The Congress for National Unity (CONU) is a political party in Malawi led by Daniel Kamfosi Nkhumbwe.

==History==
The party was established in March 1999. It contested the June 1999 general elections, nominating Nkhumbwe as its presidential candidate. He finished fourth out of five candidates with 0.5% of the vote. In the National Assembly elections the party ran in 31 constituencies, although Nkhumbwe was its candidate in 27 of them. It received just 0.07% of the vote, failing to win a seat.

The party did not nominate a candidate for president in the 2004 elections. Although it only ran two candidates in the National Assembly elections (Nkhumbwe and Richard Mwaila), its vote share increased to 0.23%. Whilst Nkhumbwe received only 57 votes in the Lilongwe Kumach constituency, Mwaila was victorious in Blantyre West. Prior to the elections Mwaila had left the United Democratic Front after an internal dispute over manipulation of the UDF selection process by the party's eventual candidate Nicholas Kachingwe. However, Mwaila convincingly defeated Kachingwe, taking 40% of the vote in the constituency.

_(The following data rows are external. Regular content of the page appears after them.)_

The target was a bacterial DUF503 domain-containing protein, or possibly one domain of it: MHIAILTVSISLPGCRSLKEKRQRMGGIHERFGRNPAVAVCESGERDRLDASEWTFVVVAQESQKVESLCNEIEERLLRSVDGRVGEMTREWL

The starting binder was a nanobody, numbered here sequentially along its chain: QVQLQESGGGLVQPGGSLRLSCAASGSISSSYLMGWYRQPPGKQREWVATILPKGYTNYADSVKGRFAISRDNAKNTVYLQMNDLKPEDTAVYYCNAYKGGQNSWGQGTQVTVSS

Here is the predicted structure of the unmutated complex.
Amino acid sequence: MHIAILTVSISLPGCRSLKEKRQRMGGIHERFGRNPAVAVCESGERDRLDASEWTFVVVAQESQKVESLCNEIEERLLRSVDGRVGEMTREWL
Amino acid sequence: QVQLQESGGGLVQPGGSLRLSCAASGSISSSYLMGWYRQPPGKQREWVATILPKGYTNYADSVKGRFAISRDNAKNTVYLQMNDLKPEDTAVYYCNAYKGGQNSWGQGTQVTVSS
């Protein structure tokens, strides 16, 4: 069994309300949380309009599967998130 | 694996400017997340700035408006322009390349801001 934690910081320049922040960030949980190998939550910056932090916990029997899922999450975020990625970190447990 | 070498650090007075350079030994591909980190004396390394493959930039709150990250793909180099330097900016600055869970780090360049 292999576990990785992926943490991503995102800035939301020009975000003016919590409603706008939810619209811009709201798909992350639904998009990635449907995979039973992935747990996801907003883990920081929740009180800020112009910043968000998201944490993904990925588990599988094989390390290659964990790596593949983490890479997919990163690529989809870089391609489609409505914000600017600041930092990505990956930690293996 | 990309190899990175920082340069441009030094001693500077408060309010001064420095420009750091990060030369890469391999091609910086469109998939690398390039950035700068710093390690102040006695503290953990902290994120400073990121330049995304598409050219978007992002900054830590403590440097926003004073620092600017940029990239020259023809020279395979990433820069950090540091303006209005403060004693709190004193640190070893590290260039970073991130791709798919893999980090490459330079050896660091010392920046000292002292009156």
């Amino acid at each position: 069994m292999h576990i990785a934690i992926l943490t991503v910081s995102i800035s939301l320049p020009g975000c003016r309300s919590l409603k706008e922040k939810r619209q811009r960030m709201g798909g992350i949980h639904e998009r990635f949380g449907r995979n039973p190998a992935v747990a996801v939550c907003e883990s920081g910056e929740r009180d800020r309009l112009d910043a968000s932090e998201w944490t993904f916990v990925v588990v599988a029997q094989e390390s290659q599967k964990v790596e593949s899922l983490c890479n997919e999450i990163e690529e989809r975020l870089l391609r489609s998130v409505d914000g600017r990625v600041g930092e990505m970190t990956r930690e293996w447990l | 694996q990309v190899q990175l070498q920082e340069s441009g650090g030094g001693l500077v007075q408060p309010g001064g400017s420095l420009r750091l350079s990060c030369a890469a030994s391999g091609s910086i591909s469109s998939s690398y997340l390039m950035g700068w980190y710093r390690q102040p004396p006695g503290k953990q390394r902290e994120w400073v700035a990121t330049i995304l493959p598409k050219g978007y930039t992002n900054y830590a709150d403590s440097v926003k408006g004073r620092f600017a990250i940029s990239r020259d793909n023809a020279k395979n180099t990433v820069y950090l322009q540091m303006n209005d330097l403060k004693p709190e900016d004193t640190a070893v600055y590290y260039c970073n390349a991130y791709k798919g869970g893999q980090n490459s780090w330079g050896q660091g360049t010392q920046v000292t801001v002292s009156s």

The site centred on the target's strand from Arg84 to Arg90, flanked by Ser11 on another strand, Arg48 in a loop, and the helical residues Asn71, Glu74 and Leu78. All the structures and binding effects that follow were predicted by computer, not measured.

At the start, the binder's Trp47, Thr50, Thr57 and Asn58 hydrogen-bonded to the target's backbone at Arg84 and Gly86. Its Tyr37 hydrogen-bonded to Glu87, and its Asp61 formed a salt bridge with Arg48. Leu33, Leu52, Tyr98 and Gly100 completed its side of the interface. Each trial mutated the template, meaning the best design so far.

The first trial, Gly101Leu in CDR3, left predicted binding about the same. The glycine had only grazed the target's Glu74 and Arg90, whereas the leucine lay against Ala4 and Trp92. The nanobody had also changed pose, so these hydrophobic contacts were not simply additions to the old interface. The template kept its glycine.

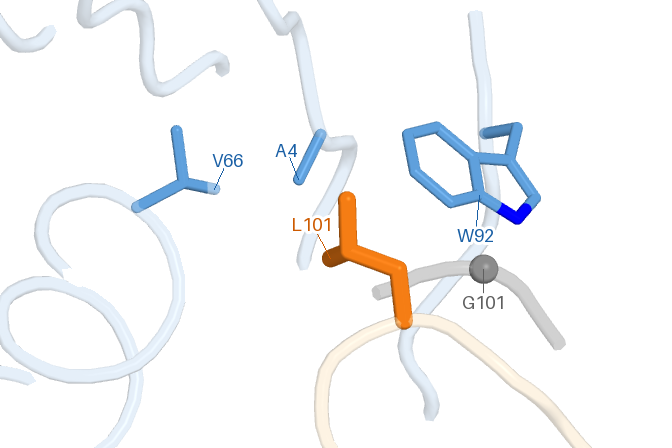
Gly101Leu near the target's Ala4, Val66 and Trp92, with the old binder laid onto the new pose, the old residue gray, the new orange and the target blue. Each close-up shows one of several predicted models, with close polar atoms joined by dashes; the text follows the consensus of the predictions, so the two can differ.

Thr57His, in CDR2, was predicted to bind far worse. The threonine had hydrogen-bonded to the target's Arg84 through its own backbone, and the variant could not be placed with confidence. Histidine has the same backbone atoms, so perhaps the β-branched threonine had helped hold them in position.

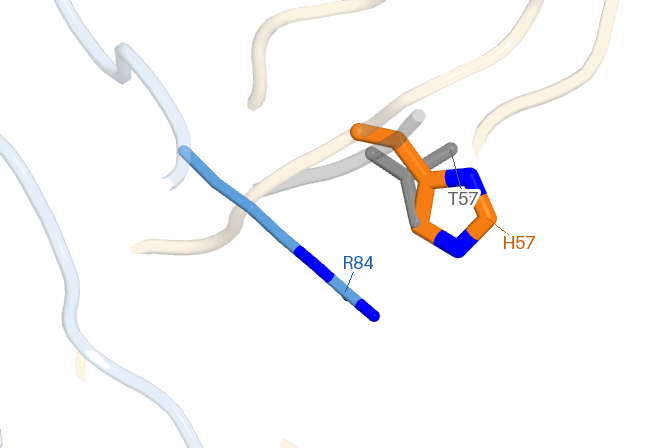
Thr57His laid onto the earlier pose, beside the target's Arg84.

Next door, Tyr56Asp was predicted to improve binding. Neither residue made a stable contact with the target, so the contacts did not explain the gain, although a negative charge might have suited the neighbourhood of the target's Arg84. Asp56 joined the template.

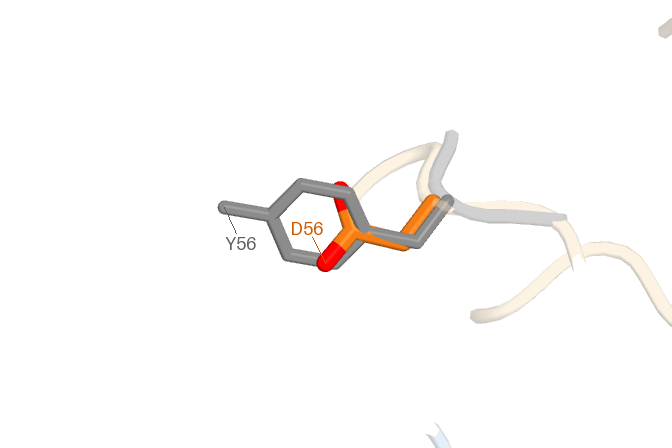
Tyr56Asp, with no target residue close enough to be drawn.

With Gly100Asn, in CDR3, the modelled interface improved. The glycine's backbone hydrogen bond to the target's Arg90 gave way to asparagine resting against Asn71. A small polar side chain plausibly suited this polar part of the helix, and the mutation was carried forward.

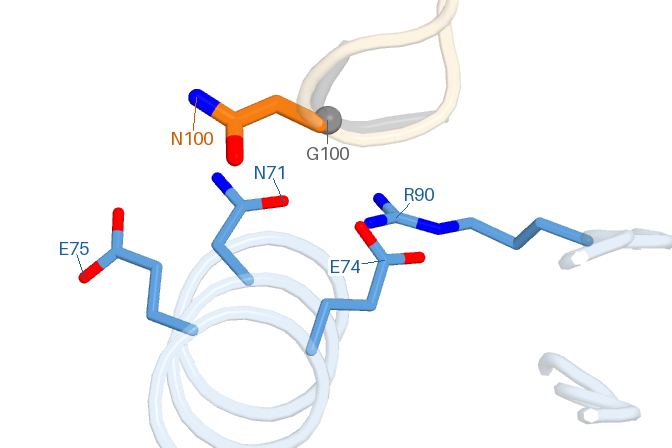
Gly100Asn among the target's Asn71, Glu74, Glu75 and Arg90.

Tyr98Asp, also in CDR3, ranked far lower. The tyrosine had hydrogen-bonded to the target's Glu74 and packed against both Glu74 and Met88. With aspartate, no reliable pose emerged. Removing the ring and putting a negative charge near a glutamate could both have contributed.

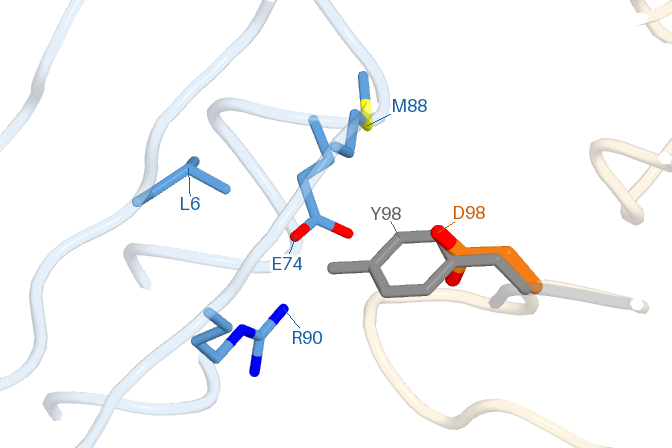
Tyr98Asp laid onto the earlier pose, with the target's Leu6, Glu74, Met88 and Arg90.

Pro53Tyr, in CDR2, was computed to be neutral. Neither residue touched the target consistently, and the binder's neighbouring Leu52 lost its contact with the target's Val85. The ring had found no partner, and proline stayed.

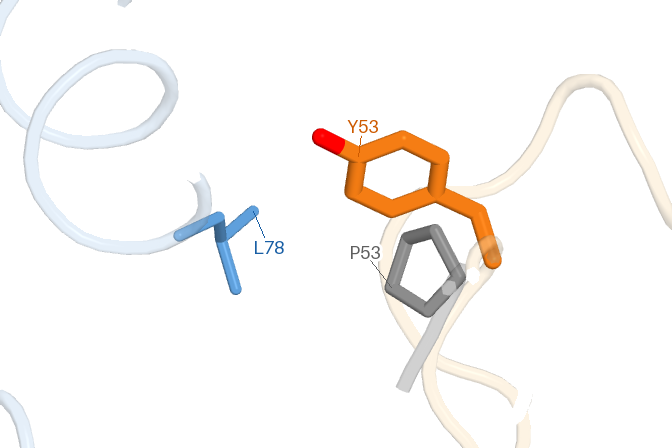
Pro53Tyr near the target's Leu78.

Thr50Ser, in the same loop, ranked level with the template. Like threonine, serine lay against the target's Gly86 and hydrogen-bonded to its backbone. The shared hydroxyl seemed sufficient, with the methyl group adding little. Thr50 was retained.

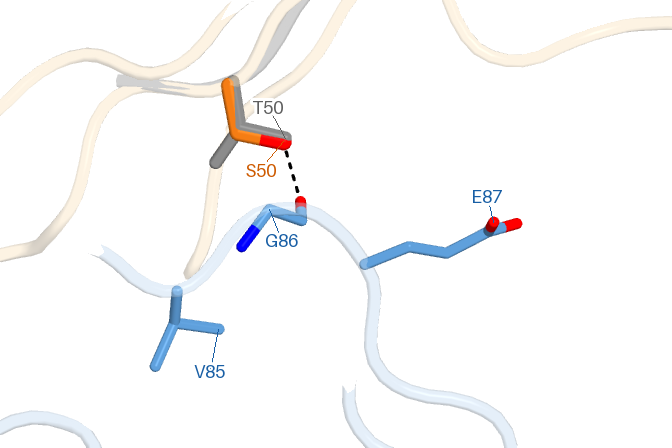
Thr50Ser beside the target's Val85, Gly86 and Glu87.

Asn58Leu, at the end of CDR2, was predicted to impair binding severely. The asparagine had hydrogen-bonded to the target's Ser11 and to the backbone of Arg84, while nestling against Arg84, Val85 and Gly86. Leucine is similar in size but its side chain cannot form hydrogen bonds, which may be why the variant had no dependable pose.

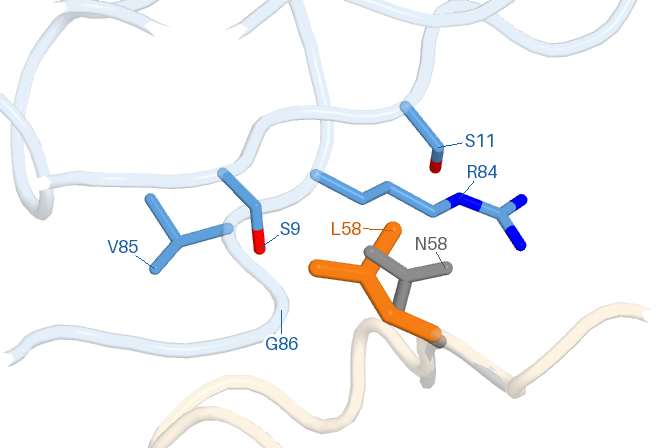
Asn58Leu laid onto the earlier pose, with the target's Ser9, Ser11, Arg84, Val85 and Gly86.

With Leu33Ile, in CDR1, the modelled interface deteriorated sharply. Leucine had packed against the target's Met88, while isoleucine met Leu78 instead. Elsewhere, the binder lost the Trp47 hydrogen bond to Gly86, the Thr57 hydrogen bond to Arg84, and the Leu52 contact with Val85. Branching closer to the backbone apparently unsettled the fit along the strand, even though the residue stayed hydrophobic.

Prior to the 2009 elections Mwalia announced that he would be supporting the UDF, and did not run. Nkhumbwe ran again in Lilongwe Kumach, but received only 92 votes. In the buildup to the 2014 general elections the party joined the Tisintha Alliance alongside AFORD, MAFUNDE, the New Labour Party, the National Unity Party, the MDP, the Republican Party and the Maravi People's Party. Although the alliance nomainted MAFUNDE leader George Mnesa as its presidential candidate, the parties contested the National Assembly elections individually and CONU did not put up any candidates.